After a hearing on the same day, the civil judge ordered a photographic and videographic survey of the mosque and asked for its report to be presented before it on November 29. The mosque’s intezamia committee was not consulted by the court. Following the order, a survey team including the court-appointed advocate commissioner, Ramesh Raghav, arrived at the mosque post-Maghrib or sunset prayers. The survey was carried out peacefully in the presence of the Superintendent of Police, members of the mosque committee and Sambhal’s district magistrate.
However, a second survey carried out on November 24 led to large scale violence. Conducted in the morning, the survey team was preceded by a local mahant (priest), one of the petitioners, and followed by some members chanting Jai Shri Ram slogans. A police party accompanied the surveyors. A large number of protestors gathered near the mosque. It soon resulted in stone pelting from the crowd. The police allegedly resorted to opening fire in which five men, including two teenagers, died. The police denied the allegation, arguing it used lathi-charge and teargas to control the crowd. The local MLA, Ziaur Rehman Barq in turn rubbished the police claims, arguing the dead included unarmed persons who had gone out for their daily chores. The residents also alleged the police had ransacked their homes.
Unlike Ayodhya or Varanasi, the Sambhal dispute cropped up only this year. For centuries, people of different communities have lived peacefully here. The Jama Masjid in Sambhal is one of the three mosques built by Mughal Emperor Babur during his reign between 1526 and 1530; the other two being the mosque in Panipat and the Babri Masjid in Ayodhya which was demolished in 1992. The Sambhal mosque was built by Babur’s general Mir Hindu Beg around 1528. The mosque, as noted historian Howard Crane wrote in an essay titled, ‘The Patronage of Babur and the Origins of Mughal Architecture’ is “located on a hill at the center of Sambhal.

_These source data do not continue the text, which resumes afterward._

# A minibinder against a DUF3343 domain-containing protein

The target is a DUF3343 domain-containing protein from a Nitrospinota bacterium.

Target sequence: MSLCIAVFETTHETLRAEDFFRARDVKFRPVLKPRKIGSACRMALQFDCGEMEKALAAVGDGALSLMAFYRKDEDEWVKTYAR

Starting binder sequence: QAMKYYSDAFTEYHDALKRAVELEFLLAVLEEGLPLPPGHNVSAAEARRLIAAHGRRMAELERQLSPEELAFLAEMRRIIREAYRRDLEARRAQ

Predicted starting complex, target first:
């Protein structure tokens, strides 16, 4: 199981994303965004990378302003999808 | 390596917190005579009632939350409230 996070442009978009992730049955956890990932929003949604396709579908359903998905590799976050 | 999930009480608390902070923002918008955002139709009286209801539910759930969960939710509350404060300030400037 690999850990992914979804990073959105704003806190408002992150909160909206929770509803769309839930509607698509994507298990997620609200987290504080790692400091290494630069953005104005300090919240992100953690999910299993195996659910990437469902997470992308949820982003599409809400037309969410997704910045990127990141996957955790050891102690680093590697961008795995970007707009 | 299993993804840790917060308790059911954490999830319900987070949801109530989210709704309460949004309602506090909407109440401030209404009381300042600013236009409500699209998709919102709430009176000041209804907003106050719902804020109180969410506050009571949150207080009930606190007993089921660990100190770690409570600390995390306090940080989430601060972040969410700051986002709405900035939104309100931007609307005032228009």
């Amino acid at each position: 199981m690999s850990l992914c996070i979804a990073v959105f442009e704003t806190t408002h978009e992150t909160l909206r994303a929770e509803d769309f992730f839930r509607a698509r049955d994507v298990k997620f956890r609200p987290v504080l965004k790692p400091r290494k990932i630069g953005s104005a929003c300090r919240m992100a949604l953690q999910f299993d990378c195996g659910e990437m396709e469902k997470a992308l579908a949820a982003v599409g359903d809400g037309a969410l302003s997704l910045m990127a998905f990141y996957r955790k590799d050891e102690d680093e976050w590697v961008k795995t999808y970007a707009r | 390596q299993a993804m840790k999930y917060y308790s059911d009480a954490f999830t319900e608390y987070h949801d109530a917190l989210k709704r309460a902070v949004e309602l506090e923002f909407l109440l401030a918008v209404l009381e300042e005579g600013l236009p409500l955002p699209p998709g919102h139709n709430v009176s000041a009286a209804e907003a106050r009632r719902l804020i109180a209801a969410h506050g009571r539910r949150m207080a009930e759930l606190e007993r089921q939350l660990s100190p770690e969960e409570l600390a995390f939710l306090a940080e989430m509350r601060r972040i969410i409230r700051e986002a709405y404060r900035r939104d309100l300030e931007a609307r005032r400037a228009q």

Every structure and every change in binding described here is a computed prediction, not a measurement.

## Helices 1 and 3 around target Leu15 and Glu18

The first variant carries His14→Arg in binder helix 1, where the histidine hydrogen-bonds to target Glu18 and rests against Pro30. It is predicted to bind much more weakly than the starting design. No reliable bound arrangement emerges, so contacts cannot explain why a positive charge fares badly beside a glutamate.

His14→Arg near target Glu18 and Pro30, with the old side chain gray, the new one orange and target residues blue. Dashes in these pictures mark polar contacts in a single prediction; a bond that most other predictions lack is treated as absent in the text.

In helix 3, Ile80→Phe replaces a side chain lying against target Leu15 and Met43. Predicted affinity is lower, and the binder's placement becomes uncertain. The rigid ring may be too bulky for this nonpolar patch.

It consists of a sanctuary formed of a large, square mihrab hall with battered walls, covered by a dome on squinches, and flanked by arches on north and south.” The mosque is built with stone masonry covered with plaster. Its façade is similar to the mosque in Budaun and quite removed from the latter Mughal monuments which were built largely of red sandstone. The mosque was repaired twice during the reigns of Jahangir and Shah Jahan in the 17th Century. While most historians attribute this mosque to Babur’s general Hindu Beg, some believe the mosque is actually a Tughlaq-era monument and the Mughal founder merely added certain features to its architecture.
The Hindu tradition, however, holds that the mosque incorporates parts of an ancient Vishnu temple. They believe the tenth avatar of Vishnu, Kalki, will descend here in Sambhal.
The Sambhal dispute has once again cast fresh spotlight on the Places of Worship Act 1991 under which the religious character of all places of worship as it existed on August 15, 1947, has to be maintained. The only exception was the then ongoing dispute around the Babri Masjid-Ramjanambhoomi. The Act was aimed at shutting out the possibilities of any further contestations around places of worship. It states, “An Act to prohibit conversion of any place of worship and to provide maintenance of the religious character of any place of worship as it existed on the 15th day of August, 1947, and for matters connected therewith or incidental thereto.” The Act’s Section 3 leaves no room for debate by clearly barring the conversion in full or part of a place of any religious denomination into a place of worship of a different religious denomination.